Building Out the Cloud Platform
The introduction of the Google Cloud partner also came as Dell unveiled enhancements to the Dell Technologies Cloud Platform, most of which highlight the tight integration between Dell and VMware technologies, which Payne says is a key differentiator from other OEMs that also are pushing their way into the cloud. That includes support in the cloud platform of VMware’s Tanzu Kubernetes Grid and VCF 4.0 on the same VxRail infrastructure, enabling organizations to use the same tools for containerized workloads and traditional virtual machines. That capability comes as VMware gets ready to launch its Google Cloud VMware Engine this summer, which will enable enterprises to move and run VMware environments in Google Cloud.

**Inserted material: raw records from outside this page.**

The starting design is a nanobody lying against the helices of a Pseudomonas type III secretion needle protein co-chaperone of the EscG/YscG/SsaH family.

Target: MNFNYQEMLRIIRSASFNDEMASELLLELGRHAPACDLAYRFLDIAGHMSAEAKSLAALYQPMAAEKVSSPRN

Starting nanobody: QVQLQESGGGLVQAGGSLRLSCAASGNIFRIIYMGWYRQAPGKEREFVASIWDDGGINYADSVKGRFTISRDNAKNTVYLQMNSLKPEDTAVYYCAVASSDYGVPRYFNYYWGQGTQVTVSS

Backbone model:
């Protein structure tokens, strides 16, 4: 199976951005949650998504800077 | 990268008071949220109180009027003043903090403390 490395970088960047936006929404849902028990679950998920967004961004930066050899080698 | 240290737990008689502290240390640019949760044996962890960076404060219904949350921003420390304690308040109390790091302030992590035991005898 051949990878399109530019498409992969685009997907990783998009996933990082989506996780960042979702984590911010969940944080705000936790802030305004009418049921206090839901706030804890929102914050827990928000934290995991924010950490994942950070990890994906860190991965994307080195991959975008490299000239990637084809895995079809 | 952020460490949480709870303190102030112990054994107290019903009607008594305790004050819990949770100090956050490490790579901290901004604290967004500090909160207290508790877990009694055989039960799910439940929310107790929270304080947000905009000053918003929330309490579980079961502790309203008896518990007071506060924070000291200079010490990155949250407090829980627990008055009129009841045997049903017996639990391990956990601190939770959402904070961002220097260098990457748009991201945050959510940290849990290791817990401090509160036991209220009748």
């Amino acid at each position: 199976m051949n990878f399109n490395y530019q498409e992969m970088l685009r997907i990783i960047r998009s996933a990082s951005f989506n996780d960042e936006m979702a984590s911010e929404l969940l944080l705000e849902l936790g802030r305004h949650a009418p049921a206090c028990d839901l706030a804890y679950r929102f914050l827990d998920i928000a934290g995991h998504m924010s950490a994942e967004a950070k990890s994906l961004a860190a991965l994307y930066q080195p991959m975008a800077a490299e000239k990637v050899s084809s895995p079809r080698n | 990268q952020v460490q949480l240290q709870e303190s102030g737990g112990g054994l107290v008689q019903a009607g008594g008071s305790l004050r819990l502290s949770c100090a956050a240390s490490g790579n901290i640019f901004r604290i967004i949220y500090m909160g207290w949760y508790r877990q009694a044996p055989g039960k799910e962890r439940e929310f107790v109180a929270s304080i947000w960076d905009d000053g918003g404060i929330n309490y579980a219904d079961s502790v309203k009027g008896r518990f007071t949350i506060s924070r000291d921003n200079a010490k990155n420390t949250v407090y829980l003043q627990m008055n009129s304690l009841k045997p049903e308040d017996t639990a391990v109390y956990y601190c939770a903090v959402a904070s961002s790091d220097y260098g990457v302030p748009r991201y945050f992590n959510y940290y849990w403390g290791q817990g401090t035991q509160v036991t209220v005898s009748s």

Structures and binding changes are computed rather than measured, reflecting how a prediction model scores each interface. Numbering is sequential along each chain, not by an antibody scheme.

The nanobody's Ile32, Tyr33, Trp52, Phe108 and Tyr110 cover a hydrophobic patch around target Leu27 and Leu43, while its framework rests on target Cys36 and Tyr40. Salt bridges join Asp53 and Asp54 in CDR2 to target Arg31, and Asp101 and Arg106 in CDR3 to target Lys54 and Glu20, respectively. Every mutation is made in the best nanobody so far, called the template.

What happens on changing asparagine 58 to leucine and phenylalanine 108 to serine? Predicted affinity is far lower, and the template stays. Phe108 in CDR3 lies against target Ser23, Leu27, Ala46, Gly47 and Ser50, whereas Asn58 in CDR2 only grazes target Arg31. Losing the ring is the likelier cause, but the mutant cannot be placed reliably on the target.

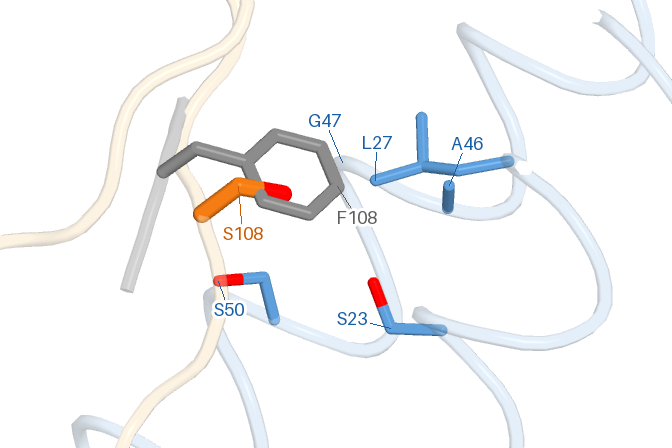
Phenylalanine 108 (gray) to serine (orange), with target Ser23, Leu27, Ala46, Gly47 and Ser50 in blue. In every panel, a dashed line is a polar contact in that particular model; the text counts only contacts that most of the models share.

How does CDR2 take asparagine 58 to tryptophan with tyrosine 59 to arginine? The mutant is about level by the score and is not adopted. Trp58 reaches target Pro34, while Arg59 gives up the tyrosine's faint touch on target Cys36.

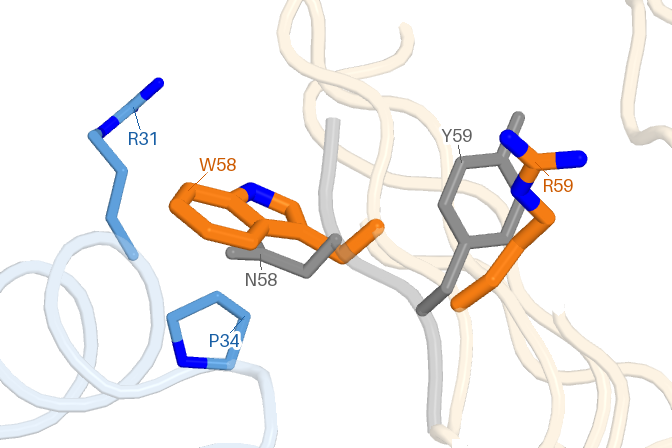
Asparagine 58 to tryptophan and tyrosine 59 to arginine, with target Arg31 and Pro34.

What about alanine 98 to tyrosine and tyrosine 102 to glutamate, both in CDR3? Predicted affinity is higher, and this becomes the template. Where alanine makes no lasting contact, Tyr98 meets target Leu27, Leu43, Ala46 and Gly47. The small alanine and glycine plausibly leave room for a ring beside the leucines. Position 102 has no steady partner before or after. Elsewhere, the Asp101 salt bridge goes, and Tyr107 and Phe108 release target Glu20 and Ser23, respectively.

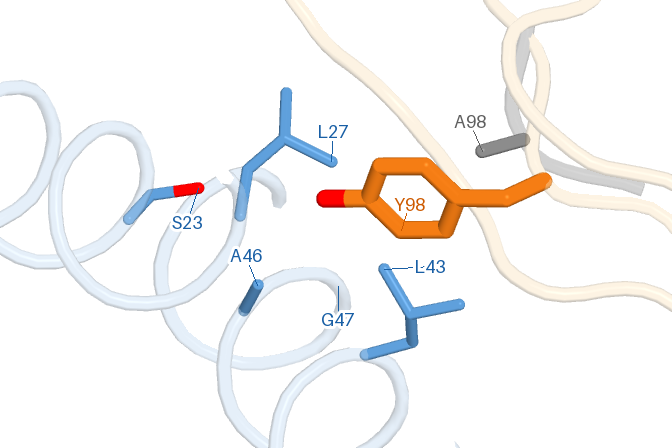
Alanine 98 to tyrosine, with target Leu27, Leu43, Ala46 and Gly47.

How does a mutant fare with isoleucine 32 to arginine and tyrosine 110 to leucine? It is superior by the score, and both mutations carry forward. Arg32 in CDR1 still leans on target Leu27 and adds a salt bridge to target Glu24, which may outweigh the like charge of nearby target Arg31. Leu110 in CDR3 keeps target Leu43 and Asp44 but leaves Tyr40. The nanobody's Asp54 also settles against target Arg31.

Dell also is looking to make it easier for companies to embrace its Dell Technologies on Demand subscription program, starting with a configuration option with as few as four VxRail nodes. Before configurations started at eight nodes, which might be too much for some companies, Payne says. At the same time, the company also is unveiling a higher end configuration that includes a 42-rack infrastructure that includes more processors cores, memory options and NVM-Express all-flash storage. The vendor also is offering more appliance options for Dell EMC SD-WAN Solution powered by VMware and based on technology from VeloCloud, which VMware bought in 2017. The software defined-WAN solution is the entry point for companies that are coming onto VMware Cloud on Dell EMC and looking to run for such workloads as voice-over-IP, video streaming and virtual desktop infrastructure (VDI).